■ Your objective ■
Read the lines below. Copy out any that hold the string "Following".

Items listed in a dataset
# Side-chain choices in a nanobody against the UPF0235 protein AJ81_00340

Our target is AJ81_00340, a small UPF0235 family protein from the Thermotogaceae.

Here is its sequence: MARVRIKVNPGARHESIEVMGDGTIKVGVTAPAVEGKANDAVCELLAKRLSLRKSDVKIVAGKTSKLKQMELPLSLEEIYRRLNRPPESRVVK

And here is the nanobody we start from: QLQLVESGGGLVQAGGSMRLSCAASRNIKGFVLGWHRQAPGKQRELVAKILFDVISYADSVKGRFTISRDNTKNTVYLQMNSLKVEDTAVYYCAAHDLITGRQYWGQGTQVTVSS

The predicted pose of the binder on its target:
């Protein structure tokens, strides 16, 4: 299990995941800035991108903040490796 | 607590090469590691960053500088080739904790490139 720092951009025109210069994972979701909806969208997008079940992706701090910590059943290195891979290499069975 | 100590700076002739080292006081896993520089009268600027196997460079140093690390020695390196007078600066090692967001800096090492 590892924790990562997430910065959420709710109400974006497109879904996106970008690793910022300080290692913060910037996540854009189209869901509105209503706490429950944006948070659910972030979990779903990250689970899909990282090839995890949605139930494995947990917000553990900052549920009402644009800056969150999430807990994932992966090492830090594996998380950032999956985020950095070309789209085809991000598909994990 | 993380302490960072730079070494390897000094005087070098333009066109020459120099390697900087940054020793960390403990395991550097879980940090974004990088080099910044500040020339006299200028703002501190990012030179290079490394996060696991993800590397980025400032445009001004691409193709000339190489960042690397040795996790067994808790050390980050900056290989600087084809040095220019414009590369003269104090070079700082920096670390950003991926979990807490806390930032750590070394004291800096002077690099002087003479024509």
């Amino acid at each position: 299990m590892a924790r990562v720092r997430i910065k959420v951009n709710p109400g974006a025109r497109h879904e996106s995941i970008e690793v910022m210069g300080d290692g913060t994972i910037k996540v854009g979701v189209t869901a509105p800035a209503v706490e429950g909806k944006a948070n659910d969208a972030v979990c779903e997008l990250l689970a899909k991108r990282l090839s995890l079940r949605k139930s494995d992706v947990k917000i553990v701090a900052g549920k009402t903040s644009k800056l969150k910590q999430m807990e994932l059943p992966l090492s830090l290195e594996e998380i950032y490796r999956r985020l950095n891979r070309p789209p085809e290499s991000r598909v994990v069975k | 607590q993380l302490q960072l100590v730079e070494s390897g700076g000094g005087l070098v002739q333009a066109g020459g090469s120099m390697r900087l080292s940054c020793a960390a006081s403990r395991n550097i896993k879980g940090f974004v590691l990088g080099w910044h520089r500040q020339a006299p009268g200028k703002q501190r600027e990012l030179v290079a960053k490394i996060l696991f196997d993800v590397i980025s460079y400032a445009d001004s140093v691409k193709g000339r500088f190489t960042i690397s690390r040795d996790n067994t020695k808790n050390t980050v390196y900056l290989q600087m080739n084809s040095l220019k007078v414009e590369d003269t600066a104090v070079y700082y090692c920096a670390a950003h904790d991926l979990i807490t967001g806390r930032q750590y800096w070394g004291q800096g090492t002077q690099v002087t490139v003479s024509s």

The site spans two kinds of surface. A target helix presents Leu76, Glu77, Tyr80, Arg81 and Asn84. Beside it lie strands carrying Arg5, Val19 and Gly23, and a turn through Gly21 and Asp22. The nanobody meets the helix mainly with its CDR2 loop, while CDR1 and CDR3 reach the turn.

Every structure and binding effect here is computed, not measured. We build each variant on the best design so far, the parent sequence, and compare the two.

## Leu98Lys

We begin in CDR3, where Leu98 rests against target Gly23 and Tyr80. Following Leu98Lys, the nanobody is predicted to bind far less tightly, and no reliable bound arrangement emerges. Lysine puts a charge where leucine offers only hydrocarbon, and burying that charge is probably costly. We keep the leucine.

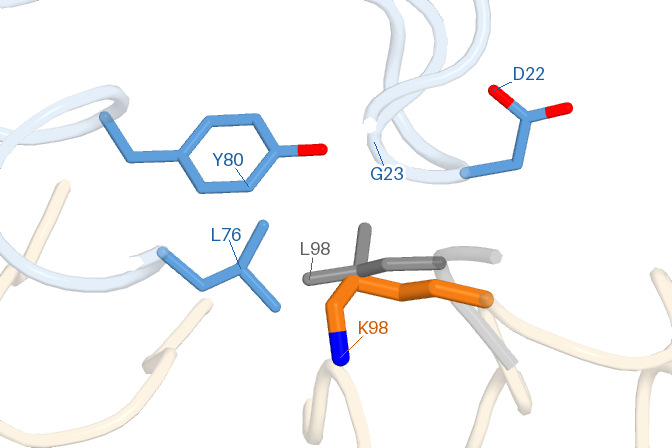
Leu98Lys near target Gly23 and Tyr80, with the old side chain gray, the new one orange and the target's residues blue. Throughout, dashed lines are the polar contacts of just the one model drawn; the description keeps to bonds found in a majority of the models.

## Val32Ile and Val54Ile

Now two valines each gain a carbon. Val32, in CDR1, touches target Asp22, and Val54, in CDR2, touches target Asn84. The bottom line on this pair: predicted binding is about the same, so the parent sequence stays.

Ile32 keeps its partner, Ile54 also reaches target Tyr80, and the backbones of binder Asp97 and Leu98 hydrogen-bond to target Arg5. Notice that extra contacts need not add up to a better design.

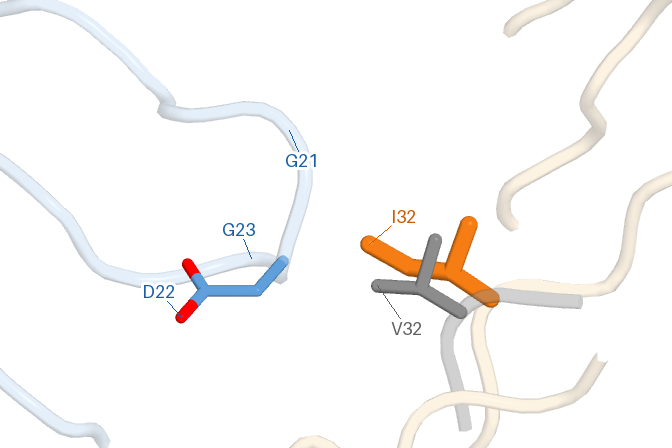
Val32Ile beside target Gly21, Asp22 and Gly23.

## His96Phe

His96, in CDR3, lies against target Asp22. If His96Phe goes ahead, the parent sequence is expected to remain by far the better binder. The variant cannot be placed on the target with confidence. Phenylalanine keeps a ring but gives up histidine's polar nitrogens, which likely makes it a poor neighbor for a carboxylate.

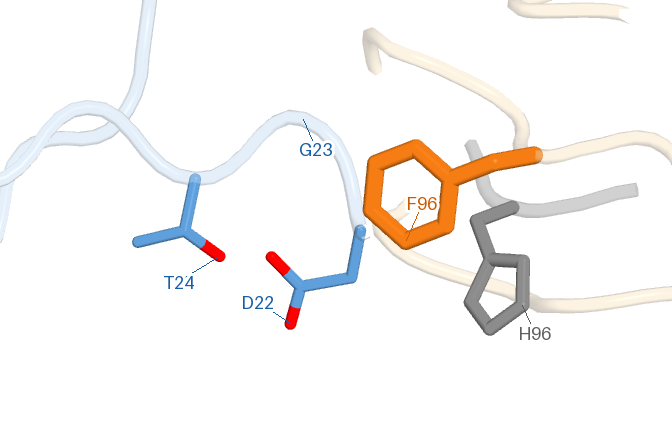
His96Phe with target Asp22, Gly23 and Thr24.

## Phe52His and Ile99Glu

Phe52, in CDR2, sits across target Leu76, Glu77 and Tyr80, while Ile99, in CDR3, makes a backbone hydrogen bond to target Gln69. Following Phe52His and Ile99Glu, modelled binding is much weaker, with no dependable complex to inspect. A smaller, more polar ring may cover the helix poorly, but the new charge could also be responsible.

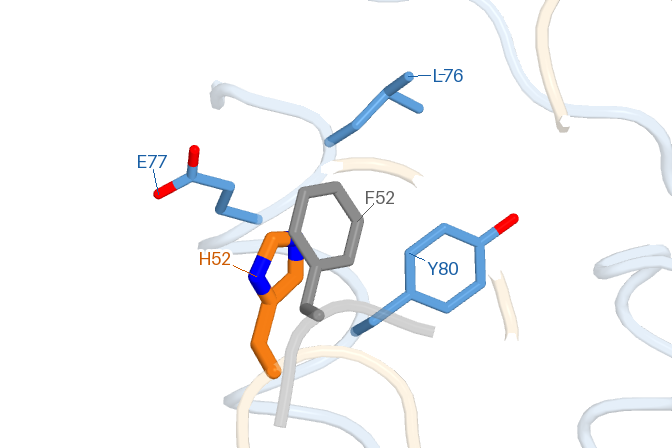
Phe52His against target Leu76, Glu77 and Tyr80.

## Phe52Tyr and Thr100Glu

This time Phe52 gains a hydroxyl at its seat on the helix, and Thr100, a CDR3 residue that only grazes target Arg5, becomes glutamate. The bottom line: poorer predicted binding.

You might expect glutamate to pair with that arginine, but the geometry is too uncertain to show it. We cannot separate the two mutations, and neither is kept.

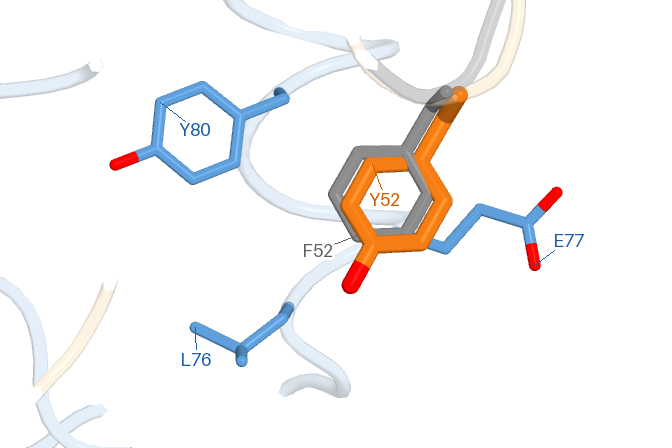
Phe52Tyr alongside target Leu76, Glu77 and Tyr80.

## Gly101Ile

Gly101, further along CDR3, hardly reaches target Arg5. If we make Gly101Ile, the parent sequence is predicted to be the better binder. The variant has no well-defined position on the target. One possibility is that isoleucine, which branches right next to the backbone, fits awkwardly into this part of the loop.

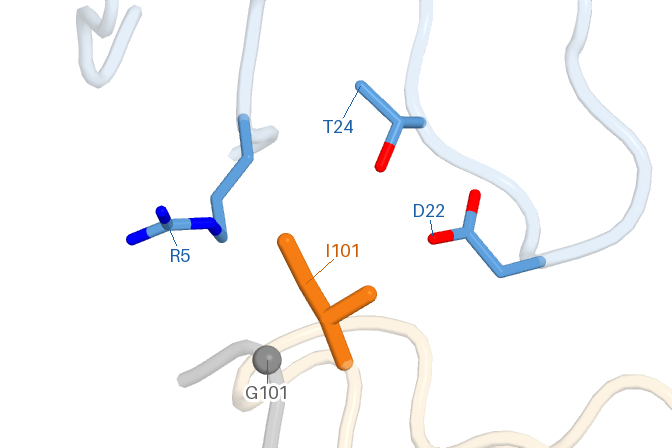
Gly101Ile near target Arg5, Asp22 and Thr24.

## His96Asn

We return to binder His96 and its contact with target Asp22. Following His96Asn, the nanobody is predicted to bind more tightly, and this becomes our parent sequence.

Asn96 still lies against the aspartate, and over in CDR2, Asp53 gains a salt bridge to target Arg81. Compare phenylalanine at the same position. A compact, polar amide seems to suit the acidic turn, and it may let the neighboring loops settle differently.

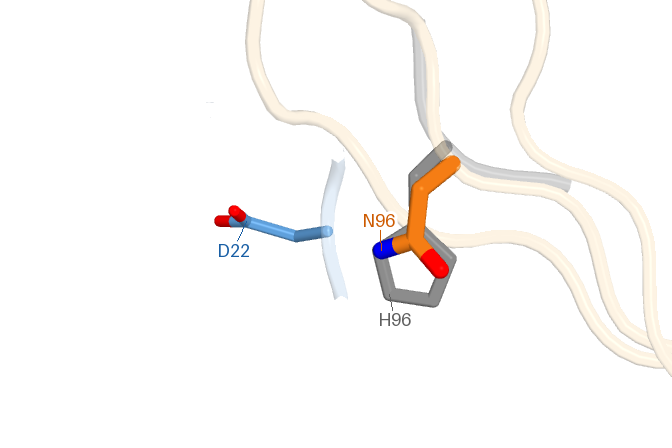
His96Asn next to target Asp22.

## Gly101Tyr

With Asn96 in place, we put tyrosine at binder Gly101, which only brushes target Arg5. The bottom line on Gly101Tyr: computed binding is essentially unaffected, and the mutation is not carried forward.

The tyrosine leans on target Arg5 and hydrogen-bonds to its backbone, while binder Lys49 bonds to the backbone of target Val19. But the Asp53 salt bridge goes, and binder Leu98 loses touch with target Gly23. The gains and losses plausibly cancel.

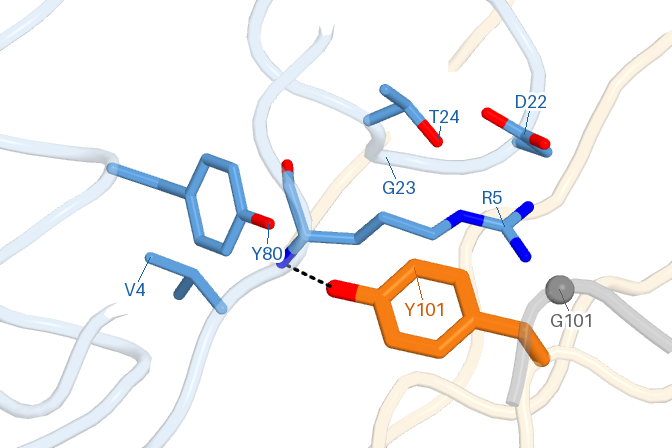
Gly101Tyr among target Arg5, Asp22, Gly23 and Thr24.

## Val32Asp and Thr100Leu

■ Task output ■
We begin in CDR3, where Leu98 rests against target Gly23 and Tyr80. Following Leu98Lys, the nanobody is predicted to bind far less tightly, and no reliable bound arrangement emerges. Lysine puts a charge where leucine offers only hydrocarbon, and burying that charge is probably costly. We keep the leucine.
Phe52, in CDR2, sits across target Leu76, Glu77 and Tyr80, while Ile99, in CDR3, makes a backbone hydrogen bond to target Gln69. Following Phe52His and Ile99Glu, modelled binding is much weaker, with no dependable complex to inspect. A smaller, more polar ring may cover the helix poorly, but the new charge could also be responsible.
We return to binder His96 and its contact with target Asp22. Following His96Asn, the nanobody is predicted to bind more tightly, and this becomes our parent sequence.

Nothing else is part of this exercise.